Yes, I think -- so when you're talking about the slippage, when I look at the VIZIYA business, it has had sort of a steady-state business of smaller opportunities that are there and that they've had success on in the perpetual license area. But they're kind of at the tipping point where they get into sort of the -- they are matriculating to the much larger multimillion-dollar license opportunities and they are pursuing some of those, I'm not at liberty to explain -- to talk of the specifics. But they're getting very far in those processes and are definitely -- there is an indebted auction where their business can grow in a meaningful way through that. And some of that's driven by existing strength of their relationship, particularly with SAP but some of that is just -- particularly on the scheduler side, the level of functionality that's very much driven. So the extent to which you get an enterprise-wide license opportunity, that's where you're going to get -- pick Company X, you're going to get an enterprise-wide license opportunity versus individual licenses with sites. That's where you're going to get the multimillion-dollar license opportunities. And they're pursuing both, they're pursuing the ordinary course, smaller site-specific perpetual software license opportunities, but they're also now participating in RFP processes for the enterprise-wide opportunities. And I kind of see it as a matter of time before they land one of those, and that would be a material increase in revenue for their business but also credibility with them to get more opportunities to leverage that kind of expertise. And once you get into that area, it often tends to -- once you are successful with one customer, there's often a pile-in effect as well.

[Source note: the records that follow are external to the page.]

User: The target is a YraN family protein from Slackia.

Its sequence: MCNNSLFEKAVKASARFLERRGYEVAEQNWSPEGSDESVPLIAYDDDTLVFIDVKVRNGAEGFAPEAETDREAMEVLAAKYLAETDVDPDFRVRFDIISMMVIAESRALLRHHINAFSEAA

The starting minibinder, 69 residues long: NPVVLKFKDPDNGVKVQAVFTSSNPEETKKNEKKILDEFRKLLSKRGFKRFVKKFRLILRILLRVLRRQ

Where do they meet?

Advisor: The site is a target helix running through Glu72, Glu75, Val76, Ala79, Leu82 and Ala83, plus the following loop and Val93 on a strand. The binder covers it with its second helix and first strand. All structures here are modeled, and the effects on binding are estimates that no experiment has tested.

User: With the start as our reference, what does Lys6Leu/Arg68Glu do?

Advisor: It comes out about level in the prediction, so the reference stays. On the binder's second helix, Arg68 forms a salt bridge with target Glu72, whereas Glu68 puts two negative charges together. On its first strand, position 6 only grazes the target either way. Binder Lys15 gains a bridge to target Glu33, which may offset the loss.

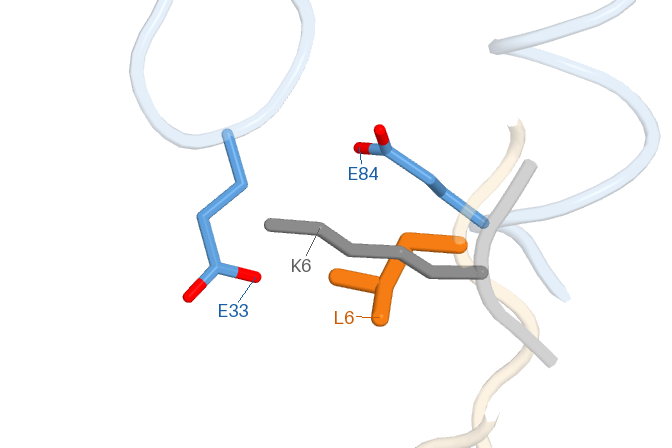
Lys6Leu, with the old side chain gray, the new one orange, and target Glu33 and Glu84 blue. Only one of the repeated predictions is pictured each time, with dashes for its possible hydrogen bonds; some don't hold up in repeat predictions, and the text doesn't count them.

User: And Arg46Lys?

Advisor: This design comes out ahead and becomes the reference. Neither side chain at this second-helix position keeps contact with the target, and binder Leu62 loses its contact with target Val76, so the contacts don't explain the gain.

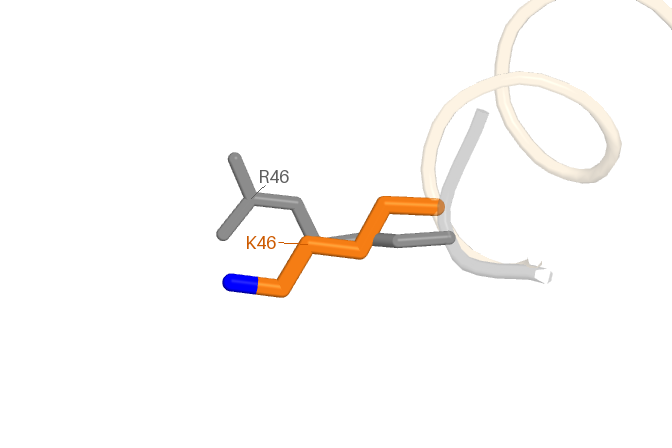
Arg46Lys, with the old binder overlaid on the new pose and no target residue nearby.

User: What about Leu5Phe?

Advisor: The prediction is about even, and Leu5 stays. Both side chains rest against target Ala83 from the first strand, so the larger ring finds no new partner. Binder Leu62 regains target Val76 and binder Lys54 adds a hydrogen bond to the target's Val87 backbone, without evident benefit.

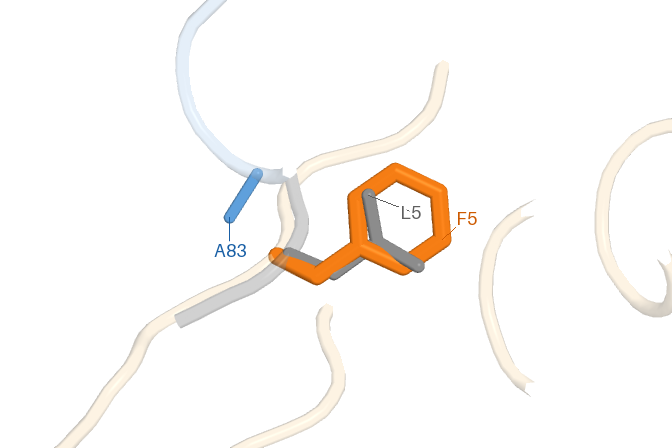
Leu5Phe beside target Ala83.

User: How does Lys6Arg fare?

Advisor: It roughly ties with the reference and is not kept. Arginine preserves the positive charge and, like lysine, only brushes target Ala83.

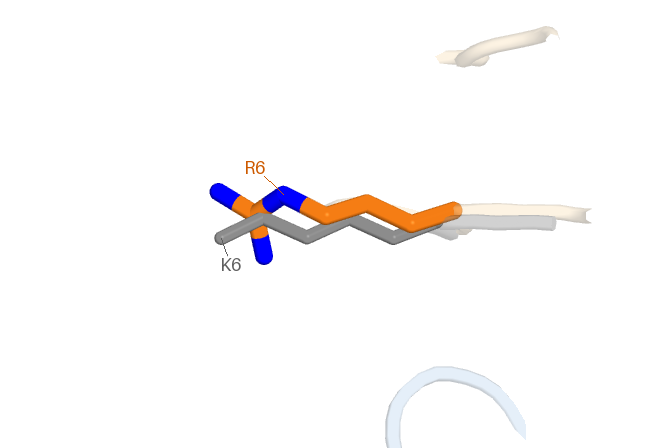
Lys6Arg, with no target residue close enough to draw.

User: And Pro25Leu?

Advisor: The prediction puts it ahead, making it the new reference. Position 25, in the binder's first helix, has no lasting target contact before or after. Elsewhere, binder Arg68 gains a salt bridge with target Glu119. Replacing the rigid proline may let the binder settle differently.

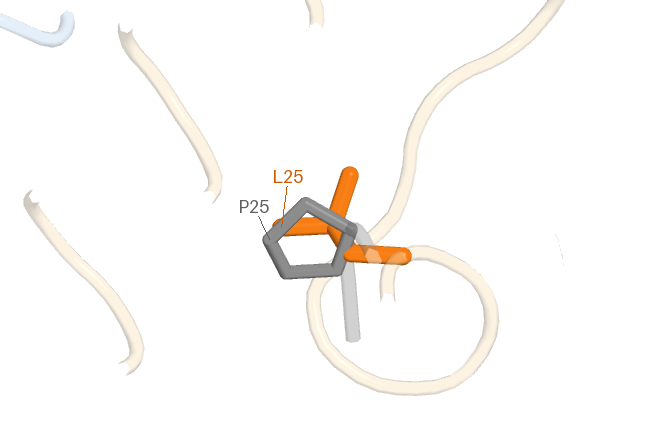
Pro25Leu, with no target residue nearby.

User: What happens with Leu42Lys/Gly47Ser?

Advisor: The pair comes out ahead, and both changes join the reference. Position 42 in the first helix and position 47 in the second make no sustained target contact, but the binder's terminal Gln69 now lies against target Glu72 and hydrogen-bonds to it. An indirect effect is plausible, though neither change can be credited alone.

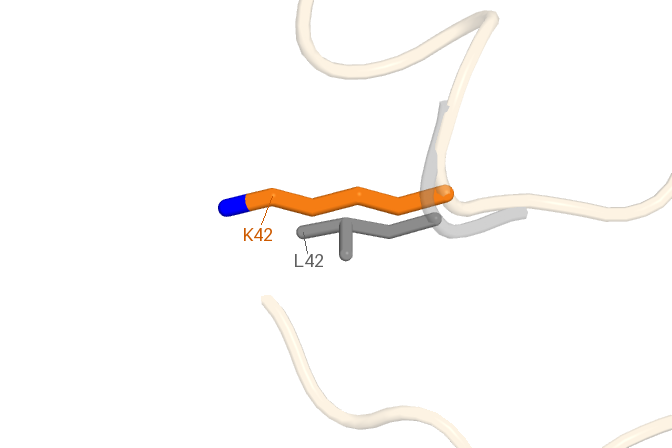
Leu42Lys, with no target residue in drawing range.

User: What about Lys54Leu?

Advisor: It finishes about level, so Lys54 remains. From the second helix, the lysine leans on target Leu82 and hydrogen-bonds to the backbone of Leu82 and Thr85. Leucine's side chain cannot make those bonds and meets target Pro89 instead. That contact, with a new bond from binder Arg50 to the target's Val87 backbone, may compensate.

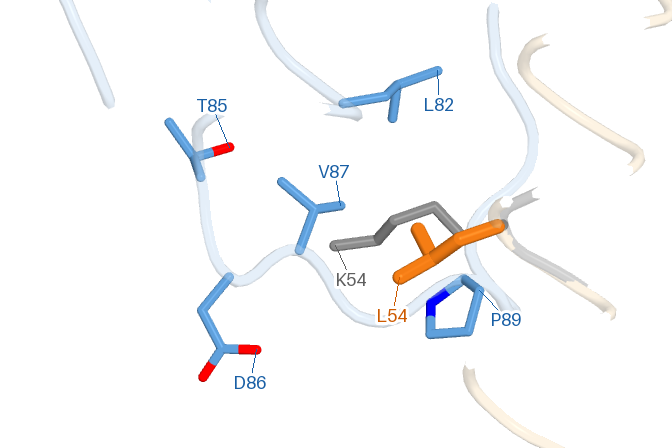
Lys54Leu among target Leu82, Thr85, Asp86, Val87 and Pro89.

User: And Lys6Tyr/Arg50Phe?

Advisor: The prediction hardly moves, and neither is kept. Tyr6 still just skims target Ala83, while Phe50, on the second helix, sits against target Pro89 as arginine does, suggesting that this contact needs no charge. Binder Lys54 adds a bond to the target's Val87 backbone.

That's quite interesting. Does it change kind of the competitive dynamics on who they're going up against for the larger deals?
I'm not sure. I mean, I'm not sure it does. I think VIZIYA, for a relatively modest company, has an incredibly strong reputation from a technical perspective and also they're seen as extremely customer-focused. So I don't think from a competitive dynamic, there'll be a shift where they -- where there's a change in the marketplace. I think what you are seeing though is a centralized -- I think you're seeing more centralized buying or centralized procurement where some of the companies are trying to centralize the decision-making or trying to get results in those enterprise licenses versus resulting in individual licenses at the site. Although one of these -- in the dynamic is often there's a lot of economy that's given to the sites because of the technical nature. If you're running an oil and gas plant or a mining site, often the level of autonomy that's given to the local management team over their purchasing decision from software is much greater than you would see in a lot of traditional businesses. So there's still very much a business case and a market dynamic where there's an opportunity to sell perpetual software licenses one-off to the individual sites. So you see 2 things in the market. You're seeing a relative level of stubbornness because of the nature of autonomy that these sites have, but you're also seeing in general a push at the same time and an attempt in certain industries and certain companies specifically to try to result in an enterprise license approach. So you're seeing a bit of both at the same time.
Your next question comes from Todd Coupland from CIBC.
A couple of questions. I'll start with IRD. So you've obviously done well the last couple of quarters citing contracts and seasonality. How should we think about Q4 seasonality for IRD?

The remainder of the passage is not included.